The invasion was preceded by the Treaty of Non-Aggression between Germany and the Soviet Union, better known as the Hitler-Stalin Pact or the Molotov-Ribbentrop Pact, signed a week earlier, on Aug. 23.

The Russians are uncomfortable with this upcoming anniversary. President Dmitry Medvedev recently announced the setting up of a Historical Truth Commission to counter “the falsification of history.”

Natalia Narochnitskaya, a member of the new body, is angry that western media portray the pact as “the step that led to the Second World War, and that Germany and the Soviet Union were two equal, disgusting, totalitarian monsters.”

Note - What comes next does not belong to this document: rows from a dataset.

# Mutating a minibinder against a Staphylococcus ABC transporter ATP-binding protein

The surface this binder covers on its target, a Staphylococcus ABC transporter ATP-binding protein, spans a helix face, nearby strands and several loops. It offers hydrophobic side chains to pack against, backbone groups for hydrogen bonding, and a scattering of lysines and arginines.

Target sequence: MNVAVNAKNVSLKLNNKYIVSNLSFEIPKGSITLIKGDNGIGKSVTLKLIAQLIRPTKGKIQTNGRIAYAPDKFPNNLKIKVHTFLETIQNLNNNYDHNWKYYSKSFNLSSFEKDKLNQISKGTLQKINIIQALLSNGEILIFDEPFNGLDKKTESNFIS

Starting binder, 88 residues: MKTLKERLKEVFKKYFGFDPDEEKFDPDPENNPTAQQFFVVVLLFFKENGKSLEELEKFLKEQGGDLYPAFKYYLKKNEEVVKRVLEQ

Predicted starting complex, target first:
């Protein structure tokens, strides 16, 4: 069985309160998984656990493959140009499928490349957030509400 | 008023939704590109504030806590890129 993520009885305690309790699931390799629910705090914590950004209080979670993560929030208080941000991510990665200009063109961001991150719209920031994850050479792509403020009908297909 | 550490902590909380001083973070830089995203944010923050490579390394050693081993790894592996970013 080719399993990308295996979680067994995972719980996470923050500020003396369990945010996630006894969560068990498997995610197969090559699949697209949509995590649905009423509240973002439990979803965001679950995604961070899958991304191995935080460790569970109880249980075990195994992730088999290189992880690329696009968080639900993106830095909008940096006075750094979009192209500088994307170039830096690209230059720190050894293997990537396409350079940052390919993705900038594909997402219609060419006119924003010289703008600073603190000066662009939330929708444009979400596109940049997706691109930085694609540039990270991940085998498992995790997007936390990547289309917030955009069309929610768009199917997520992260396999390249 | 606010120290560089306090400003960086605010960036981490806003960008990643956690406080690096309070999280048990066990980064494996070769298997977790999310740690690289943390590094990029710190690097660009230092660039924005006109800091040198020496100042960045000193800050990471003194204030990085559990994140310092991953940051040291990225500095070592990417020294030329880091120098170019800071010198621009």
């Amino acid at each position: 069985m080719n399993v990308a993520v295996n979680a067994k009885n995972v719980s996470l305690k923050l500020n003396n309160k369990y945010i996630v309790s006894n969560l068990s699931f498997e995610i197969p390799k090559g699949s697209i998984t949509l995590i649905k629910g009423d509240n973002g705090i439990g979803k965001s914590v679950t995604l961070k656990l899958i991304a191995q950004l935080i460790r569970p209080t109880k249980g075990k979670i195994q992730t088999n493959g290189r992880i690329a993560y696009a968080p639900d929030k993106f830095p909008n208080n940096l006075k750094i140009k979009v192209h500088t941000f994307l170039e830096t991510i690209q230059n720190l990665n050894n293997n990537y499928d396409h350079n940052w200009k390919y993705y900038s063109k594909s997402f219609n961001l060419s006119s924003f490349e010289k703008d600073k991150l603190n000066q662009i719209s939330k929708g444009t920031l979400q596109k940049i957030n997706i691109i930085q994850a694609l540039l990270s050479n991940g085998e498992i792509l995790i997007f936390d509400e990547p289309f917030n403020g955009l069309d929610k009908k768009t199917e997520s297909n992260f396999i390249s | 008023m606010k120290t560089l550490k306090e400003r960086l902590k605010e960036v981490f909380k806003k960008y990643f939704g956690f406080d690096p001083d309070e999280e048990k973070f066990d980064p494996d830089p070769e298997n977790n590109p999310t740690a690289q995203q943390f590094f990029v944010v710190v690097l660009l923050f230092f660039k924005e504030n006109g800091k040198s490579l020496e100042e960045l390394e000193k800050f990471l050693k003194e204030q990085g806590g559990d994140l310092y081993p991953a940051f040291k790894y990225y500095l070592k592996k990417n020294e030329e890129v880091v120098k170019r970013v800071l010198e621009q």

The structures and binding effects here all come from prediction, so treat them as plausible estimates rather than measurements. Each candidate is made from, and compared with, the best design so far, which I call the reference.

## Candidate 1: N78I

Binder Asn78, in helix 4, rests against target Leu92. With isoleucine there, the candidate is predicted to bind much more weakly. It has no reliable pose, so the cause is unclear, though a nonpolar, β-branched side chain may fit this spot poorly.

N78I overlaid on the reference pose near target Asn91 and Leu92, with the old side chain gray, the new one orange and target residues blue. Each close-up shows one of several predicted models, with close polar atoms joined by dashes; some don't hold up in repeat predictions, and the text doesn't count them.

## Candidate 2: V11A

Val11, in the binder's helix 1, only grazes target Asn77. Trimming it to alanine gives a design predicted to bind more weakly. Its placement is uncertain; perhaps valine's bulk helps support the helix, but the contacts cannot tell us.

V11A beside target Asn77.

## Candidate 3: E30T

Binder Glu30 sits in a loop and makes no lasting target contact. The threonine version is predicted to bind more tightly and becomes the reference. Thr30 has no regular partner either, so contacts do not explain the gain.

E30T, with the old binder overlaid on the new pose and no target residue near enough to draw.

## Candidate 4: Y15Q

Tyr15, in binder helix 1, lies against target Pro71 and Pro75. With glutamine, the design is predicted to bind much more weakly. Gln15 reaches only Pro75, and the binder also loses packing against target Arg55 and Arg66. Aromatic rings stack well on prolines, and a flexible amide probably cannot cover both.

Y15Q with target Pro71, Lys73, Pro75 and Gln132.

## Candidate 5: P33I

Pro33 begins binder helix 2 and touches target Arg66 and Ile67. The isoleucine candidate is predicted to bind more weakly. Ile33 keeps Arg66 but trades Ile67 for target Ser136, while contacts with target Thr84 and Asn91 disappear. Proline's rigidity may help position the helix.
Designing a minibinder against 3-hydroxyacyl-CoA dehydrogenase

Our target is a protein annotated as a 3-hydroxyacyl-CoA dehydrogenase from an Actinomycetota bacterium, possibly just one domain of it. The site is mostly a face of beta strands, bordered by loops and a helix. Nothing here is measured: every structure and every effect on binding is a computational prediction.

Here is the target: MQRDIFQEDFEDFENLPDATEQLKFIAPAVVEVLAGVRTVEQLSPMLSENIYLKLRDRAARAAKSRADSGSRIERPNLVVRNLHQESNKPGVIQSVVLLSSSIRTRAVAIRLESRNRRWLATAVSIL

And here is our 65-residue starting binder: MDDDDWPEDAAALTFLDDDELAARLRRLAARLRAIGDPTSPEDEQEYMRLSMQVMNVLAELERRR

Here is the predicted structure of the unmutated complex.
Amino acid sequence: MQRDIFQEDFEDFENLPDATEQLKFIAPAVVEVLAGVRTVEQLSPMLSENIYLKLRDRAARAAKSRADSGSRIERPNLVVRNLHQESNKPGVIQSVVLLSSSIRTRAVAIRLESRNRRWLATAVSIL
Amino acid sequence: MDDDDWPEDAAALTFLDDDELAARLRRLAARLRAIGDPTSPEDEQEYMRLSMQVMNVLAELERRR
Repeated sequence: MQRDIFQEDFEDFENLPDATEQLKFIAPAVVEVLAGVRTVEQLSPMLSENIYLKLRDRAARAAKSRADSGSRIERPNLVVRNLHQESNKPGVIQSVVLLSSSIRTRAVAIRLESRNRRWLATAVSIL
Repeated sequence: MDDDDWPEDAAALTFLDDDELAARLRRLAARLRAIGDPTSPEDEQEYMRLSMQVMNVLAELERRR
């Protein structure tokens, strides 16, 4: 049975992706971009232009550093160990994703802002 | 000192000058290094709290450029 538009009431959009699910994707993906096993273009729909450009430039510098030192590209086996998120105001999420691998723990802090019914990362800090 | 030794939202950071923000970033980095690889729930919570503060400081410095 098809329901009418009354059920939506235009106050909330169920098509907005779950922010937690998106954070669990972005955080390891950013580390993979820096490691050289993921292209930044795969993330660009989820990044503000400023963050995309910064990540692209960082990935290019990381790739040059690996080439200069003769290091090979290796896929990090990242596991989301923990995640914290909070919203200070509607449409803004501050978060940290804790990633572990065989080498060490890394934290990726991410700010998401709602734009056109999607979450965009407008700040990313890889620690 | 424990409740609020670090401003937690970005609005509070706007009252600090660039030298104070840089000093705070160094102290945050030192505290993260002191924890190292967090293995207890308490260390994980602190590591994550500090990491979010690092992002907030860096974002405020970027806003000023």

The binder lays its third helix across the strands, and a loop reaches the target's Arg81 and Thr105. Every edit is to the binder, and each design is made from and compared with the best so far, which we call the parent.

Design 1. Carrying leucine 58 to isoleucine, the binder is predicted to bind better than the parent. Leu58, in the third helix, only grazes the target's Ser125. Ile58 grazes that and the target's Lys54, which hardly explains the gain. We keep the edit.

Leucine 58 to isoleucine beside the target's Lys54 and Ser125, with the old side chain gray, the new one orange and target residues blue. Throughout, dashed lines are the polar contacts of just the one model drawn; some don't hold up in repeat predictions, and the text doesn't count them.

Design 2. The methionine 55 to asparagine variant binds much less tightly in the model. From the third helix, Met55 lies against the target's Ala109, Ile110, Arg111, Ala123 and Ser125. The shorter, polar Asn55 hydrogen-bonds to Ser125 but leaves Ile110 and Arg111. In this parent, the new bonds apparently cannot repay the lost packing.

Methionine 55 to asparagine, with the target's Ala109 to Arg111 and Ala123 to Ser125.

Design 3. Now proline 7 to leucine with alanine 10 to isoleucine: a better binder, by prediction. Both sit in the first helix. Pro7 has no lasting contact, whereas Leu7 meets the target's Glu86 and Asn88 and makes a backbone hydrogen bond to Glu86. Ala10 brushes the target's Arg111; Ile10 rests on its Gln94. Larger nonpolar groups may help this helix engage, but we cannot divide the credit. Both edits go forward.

Earlier in the year, the Russians set off a firestorm, especially in Poland, by claiming that the war began because of Poland’s refusal to satisfy Germany’s “very modest” demands, which included building transport links across the Polish Corridor separating East Prussia from the rest of Germany, and assuming control of the self-governing port city of Danzig (now Gdansk), which had a German majority.

The statement came from Colonel Sergei Kovalev, a senior researcher at the defence ministry. He also called the pact “merely a time-buying mechanism.”

Having lost its empire – the non-Russian republics of the old Soviet Union plus the east European Communist states – Russia today is a touchy country. It worries about its status in the world.

After all, most of the old Soviet bloc countries, as well as the formerly Soviet Baltic republics, are today members of the European Union and NATO.

Even states such as Georgia, which fought a war with Russia last summer, and Ukraine, once part of the Soviet heartland, are now America’s friends.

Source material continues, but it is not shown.